Ser madre no es solo un día.

Se celebra el día de la madre el primer  domingo de Mayo de cada año.

Este día siempre me ha generado dudas respecto a su celebración, pues se dice que es el “dia de marketing para grandes almacenes”.

Curioseo un poco por la “Wiki” y esto es lo que me encuentro:

“Las primeras celebraciones del Día de la Madre se remontan a la antigua Grecia, donde se le rendían honores a Rea, la madre de los dioses Zeus, Poseidón y Hades.”

https://es.wikipedia.org/wiki/D%C3%ADa_de_la_Madre

Es cierto que somos madres en cada momento de cada año y no de cada vida, porque una seguirá siendo madre incluso cuándo ya nos hayamos ido. ¿Acaso no sigues pensando en tu madre aunque ya no esté? ¿No sigues reproduciendo los valores y enseñanzas que ella te enseñó? 

Mi madre seguirá siendo madre aunque no esté, mientras que mi memoria la recuerde porque yo soy gracias a ella, que me dio la vida, me alimentó, jugó conmigo, me enseñó a vivir, a tener ilusiones y esperanzas, a sobrellevar los malos momentos y aprender a vivir y disfrutar de los buenos. Me deja su hombro para que llore cuándo lo necesito y me da besos y abrazos en mis peores momentos, lo mejor de todo, es que lo hace sin juzgarme.

Soy de las afortunadas en poder decir que mi madre está viva, y que sigue siendo un pilar fundamental para mi.
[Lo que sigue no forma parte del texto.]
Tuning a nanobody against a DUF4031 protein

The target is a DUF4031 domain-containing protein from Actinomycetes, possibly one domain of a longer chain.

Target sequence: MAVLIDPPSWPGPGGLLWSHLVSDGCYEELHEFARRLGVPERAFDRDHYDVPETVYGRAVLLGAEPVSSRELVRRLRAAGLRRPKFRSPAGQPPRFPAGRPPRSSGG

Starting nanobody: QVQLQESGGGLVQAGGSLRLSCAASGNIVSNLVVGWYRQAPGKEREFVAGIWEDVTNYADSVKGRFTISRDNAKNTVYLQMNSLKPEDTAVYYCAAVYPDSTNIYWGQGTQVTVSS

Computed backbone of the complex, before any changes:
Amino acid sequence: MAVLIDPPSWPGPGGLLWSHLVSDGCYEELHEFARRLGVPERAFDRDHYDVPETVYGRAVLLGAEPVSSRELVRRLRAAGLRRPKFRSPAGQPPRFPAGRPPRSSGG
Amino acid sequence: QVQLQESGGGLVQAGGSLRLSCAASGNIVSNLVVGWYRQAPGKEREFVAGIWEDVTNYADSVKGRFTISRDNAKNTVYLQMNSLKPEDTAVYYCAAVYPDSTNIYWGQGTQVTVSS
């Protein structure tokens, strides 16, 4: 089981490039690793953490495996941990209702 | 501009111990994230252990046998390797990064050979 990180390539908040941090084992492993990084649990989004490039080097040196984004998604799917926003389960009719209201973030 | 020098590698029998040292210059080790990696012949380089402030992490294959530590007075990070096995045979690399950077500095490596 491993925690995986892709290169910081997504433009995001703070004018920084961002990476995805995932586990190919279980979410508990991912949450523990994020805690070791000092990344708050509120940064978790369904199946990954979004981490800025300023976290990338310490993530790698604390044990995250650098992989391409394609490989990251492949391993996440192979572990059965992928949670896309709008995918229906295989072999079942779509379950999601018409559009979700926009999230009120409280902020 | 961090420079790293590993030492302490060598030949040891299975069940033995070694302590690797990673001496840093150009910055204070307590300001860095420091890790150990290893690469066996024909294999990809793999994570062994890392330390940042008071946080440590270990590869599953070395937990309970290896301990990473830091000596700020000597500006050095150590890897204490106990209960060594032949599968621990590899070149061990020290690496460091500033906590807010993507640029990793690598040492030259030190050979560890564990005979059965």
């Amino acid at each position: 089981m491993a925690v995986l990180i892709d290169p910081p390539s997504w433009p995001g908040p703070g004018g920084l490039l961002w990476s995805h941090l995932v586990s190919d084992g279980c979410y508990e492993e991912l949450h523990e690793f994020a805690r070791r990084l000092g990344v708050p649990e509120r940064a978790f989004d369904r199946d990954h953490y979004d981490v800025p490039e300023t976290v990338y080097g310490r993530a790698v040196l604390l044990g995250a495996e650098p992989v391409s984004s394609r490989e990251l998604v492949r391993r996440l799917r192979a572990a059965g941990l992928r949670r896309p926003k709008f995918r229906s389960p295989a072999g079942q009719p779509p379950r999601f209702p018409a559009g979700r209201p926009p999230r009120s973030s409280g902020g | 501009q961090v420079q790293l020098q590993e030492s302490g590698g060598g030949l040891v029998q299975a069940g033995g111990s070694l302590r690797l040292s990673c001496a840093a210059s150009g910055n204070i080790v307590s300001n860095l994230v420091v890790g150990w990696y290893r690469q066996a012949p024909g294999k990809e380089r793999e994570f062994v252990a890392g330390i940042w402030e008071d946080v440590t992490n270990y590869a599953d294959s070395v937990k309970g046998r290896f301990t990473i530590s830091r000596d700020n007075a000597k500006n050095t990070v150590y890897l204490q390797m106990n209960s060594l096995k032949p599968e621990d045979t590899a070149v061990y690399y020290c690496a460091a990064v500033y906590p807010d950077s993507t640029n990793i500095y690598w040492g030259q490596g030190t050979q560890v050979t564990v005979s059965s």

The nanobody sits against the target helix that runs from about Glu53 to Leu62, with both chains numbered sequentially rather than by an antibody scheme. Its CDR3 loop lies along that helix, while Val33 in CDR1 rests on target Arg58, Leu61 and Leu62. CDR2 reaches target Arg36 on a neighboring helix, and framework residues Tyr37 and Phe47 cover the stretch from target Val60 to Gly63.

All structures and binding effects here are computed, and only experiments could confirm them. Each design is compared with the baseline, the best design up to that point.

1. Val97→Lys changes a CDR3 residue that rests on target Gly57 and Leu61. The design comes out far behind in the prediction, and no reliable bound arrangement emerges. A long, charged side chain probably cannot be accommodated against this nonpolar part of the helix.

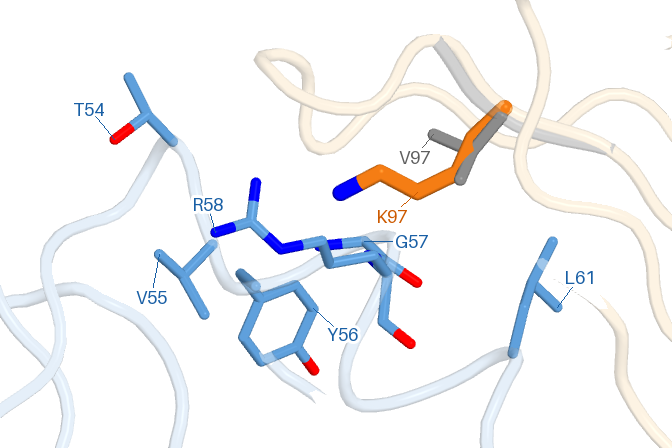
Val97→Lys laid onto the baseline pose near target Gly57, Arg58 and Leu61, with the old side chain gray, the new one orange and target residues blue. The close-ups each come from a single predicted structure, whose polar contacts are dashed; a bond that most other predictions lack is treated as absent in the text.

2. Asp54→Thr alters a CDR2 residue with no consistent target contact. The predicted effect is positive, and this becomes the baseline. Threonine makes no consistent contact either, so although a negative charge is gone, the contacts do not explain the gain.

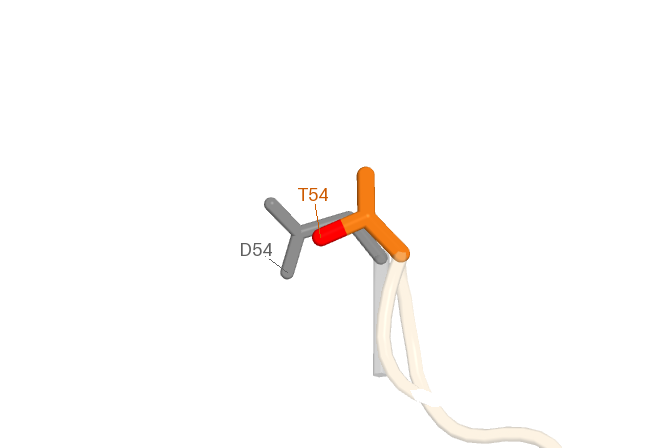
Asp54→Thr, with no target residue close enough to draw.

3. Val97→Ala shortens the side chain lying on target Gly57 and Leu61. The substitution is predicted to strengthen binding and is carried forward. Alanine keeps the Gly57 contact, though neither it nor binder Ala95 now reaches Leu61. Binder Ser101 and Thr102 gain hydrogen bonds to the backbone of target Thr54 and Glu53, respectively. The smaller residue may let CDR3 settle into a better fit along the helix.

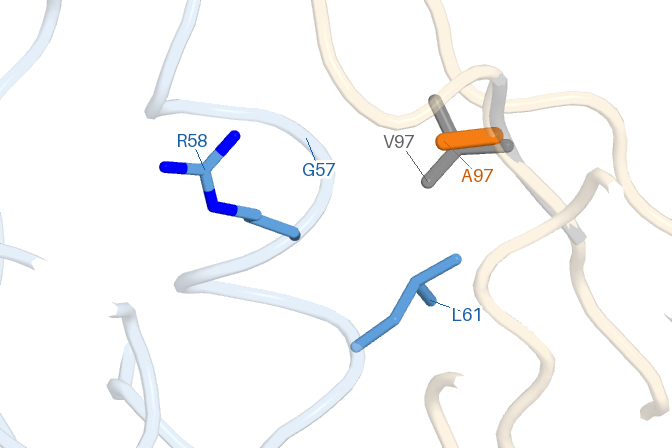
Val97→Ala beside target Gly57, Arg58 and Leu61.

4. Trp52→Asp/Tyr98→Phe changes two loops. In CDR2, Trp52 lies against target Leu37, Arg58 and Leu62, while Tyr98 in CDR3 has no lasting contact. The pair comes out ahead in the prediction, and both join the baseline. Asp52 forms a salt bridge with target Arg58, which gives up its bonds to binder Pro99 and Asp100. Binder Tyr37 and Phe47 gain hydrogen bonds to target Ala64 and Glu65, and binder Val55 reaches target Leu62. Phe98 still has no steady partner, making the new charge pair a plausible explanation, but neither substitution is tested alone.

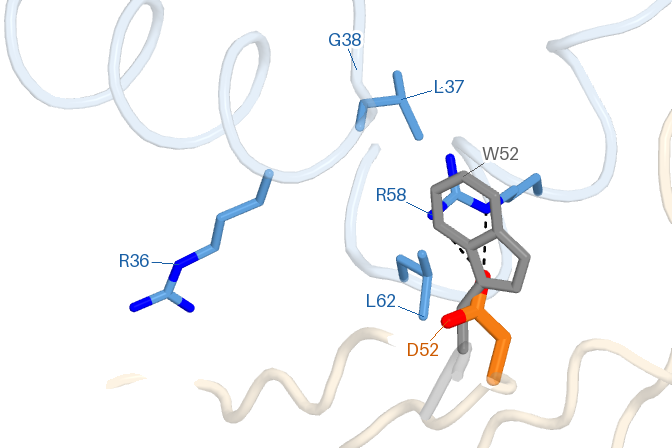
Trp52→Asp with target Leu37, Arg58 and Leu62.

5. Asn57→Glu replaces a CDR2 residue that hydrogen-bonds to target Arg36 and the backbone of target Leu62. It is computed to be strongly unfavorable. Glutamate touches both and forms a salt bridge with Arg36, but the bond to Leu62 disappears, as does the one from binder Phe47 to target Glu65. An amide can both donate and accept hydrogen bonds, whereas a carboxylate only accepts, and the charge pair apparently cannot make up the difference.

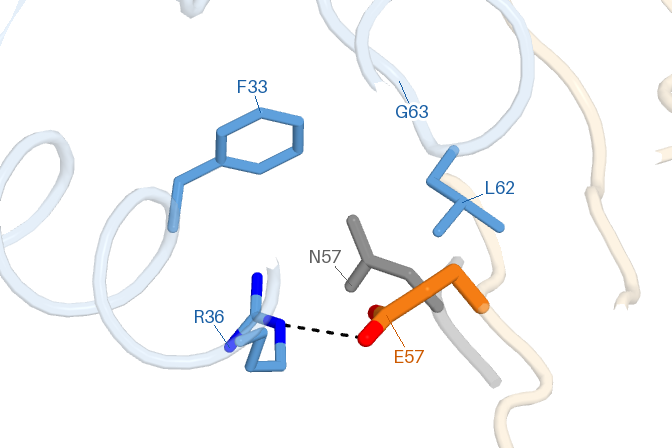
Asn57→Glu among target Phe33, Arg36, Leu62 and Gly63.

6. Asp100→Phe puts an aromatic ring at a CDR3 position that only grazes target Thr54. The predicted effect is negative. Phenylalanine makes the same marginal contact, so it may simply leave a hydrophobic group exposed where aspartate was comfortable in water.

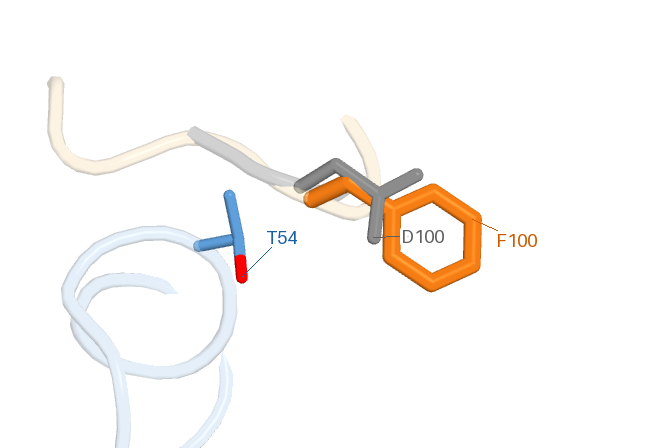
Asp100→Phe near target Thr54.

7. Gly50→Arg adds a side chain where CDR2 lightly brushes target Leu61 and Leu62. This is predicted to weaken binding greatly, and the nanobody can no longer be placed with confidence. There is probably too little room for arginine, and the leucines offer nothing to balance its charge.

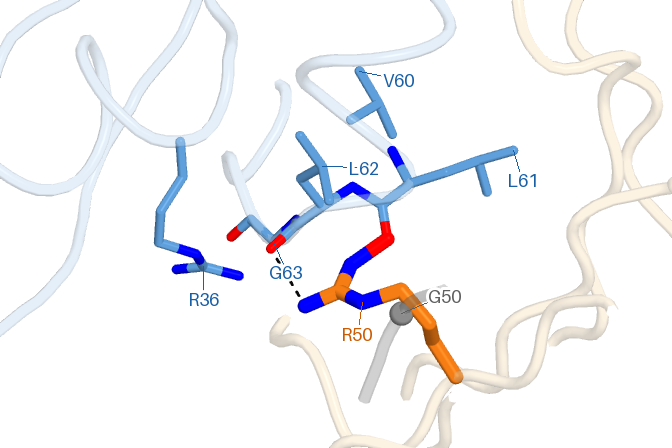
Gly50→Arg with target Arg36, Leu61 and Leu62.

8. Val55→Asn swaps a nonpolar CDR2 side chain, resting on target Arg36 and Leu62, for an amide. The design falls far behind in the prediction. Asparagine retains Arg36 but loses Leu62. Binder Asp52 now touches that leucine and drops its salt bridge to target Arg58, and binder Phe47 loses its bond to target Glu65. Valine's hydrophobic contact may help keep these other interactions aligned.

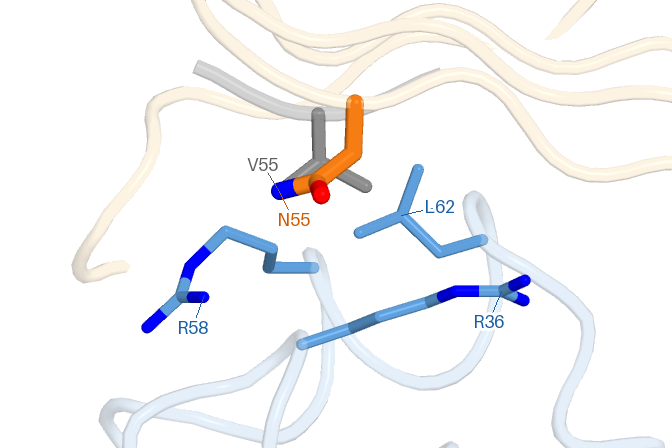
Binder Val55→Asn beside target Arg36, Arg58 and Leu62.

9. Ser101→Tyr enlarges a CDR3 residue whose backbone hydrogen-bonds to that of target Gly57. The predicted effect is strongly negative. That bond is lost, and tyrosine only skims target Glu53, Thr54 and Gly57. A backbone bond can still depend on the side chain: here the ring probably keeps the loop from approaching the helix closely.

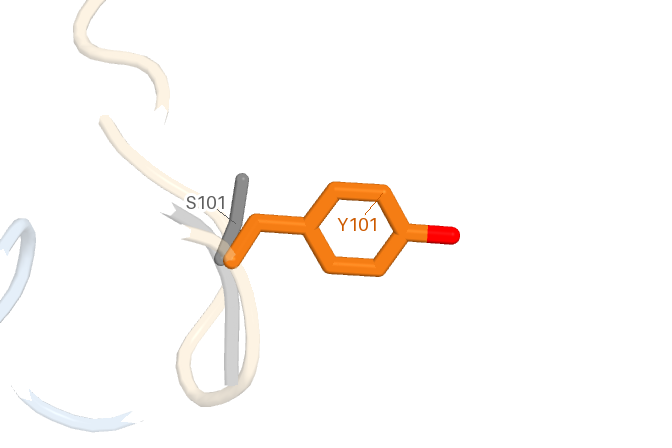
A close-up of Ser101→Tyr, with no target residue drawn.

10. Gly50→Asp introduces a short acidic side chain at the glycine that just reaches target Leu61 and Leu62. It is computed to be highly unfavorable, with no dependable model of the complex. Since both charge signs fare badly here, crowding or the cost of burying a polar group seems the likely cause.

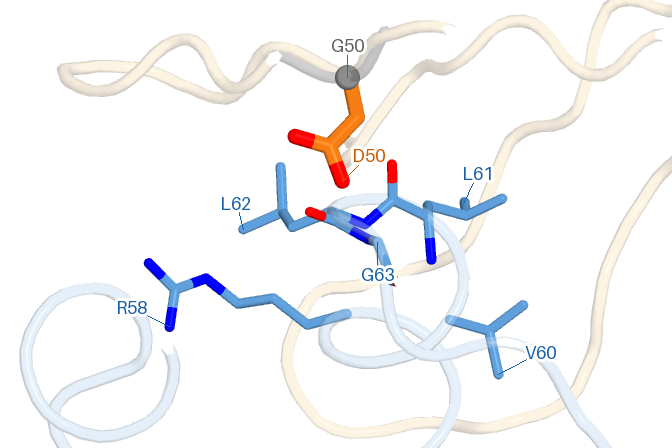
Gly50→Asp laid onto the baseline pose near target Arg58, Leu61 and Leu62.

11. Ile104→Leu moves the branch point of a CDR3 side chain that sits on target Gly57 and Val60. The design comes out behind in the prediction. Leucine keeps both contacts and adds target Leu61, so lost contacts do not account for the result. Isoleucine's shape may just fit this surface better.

Con ella he aprendido a identificar mis emociones y a comprender que cada una de ellas es necesaria para vivir. Y me encanta como ríe, su alegría que me contagia y su poder de hacerme creer diosa del Olimpo. Es una mujer muy valiente que se supera día a día, no hay más que verla, cada vez más guapa, más sabia, más inolvidable.

Este homenaje es mi regalo para el día de hoy. Gracias mamá por estar ahí siempre. Te quiero y te admiro.